To explore the complex relationships among alcohol use, microbial diversity/composition, neuropsychological measures, pro-inflammatory markers and structural and functional brain characteristics, we will develop a Structural Equation Modeling (SEM).67 This model will encompass six primary latent variables: Alcohol Use Patterns, Gut Microbiota, Neuropsychological Performance, Immune Response, Brain Structure and Brain Functioning. Each of these latent variables will be operationalised by the aforementioned observed variables (eg, membership in the BD or non/low drinker group, α-/β‐diversity, levels of TNF-α and interleukins, volumes of grey and white matter). In the proposed SEM model, Alcohol Use Patterns are conceptualised as an exogenous latent variable, reflecting individual differences in drinking behaviour that are hypothesised to influence gut microbiota composition and inflammatory processes. Gut Microbiota and Immune Response are modelled as mediators through which alcohol-related effects may impact brain structure and function, as well as cognitive performance. This formulation is grounded in previous findings highlighting the role of chronic alcohol use in inducing gut dysbiosis and systemic inflammation,68 which may contribute to neuroinflammatory processes and cognitive impairment.12 28 Additionally, covariances between latent variables will be examined to elucidate interactions among the various dimensions of the study. Sex and age will also be included in the SEM as covariates to account for their potential influence on the relationships among latent variables.
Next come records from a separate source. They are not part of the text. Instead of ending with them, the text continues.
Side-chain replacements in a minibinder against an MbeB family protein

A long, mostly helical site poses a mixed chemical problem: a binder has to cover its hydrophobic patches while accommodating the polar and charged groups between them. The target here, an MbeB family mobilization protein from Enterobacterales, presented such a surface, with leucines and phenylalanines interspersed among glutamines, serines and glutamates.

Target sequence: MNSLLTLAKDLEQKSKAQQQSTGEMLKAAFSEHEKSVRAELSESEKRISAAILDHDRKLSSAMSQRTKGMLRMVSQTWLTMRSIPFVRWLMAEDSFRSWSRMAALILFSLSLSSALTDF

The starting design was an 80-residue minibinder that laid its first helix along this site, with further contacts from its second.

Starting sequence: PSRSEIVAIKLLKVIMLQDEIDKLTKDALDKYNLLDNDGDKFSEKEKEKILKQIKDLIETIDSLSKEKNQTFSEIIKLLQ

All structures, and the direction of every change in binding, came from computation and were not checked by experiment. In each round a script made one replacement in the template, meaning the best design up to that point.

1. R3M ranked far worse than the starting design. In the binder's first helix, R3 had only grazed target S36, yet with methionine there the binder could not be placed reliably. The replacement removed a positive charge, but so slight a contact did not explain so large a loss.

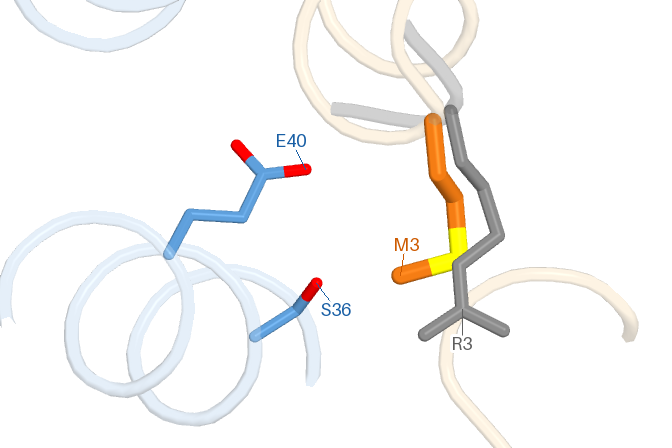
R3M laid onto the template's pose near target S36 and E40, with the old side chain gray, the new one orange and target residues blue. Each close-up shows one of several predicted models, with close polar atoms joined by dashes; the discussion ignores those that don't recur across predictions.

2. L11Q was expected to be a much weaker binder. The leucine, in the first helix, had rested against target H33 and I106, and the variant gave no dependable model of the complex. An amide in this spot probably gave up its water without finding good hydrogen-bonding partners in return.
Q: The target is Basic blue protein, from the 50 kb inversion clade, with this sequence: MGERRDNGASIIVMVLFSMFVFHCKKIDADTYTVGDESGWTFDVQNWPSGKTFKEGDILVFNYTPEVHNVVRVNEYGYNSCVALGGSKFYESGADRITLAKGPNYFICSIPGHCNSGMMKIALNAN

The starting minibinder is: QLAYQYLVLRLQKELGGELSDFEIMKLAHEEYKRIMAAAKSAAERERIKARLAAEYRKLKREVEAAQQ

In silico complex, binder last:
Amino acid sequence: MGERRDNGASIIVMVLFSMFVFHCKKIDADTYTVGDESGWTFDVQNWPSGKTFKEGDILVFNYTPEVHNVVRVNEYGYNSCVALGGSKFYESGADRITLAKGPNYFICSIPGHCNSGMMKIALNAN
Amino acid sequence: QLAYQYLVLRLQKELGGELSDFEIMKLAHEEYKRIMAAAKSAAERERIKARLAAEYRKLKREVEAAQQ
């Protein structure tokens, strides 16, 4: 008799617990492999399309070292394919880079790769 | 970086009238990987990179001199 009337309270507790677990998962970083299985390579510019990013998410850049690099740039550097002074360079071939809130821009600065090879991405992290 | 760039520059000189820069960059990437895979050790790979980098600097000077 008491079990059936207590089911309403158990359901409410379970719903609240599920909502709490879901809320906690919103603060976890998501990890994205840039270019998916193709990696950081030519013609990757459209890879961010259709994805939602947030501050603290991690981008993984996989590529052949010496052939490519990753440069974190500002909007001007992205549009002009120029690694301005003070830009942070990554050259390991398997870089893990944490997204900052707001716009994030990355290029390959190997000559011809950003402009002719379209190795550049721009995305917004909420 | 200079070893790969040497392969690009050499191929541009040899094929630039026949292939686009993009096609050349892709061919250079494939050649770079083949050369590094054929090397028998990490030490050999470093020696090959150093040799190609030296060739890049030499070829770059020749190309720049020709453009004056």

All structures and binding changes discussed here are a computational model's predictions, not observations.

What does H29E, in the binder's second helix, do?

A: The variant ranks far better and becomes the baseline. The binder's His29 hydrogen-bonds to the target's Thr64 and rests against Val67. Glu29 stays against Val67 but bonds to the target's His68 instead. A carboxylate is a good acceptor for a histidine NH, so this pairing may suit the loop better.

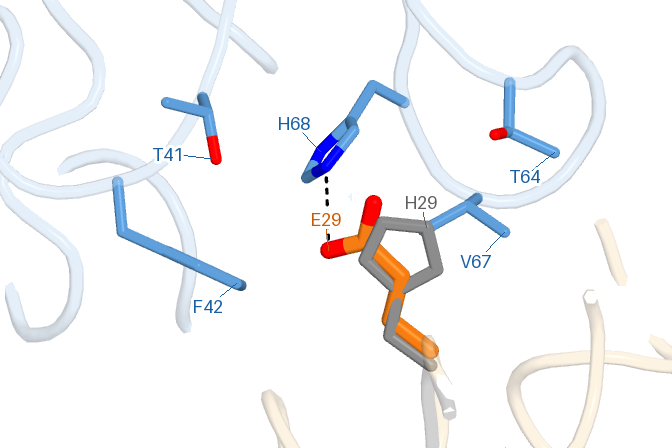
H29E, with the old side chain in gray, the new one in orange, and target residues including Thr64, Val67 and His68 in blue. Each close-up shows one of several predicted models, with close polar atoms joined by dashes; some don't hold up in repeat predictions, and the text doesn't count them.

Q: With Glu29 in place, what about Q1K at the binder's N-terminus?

Finally, the RCT will aim to determine whether prebiotic administration in a subgroup of BDs can affect the microbiota diversity/composition and if these changes may influence other health measures such as inflammatory response or brain volume. To this end, we will employ a mixed-effects linear regression model to assess how treatment (prebiotic vs placebo) influences outcomes related to immune response, neuropsychological performance and brain structure and function in a sample of individuals characterised by BD behaviour.

Due to the specific nature of our research and its methodological constraints, it was neither appropriate nor feasible to involve patients or the public in the design, conduct, reporting or dissemination plans of this study. Consequently, the research was conducted without direct input from patients or public representatives.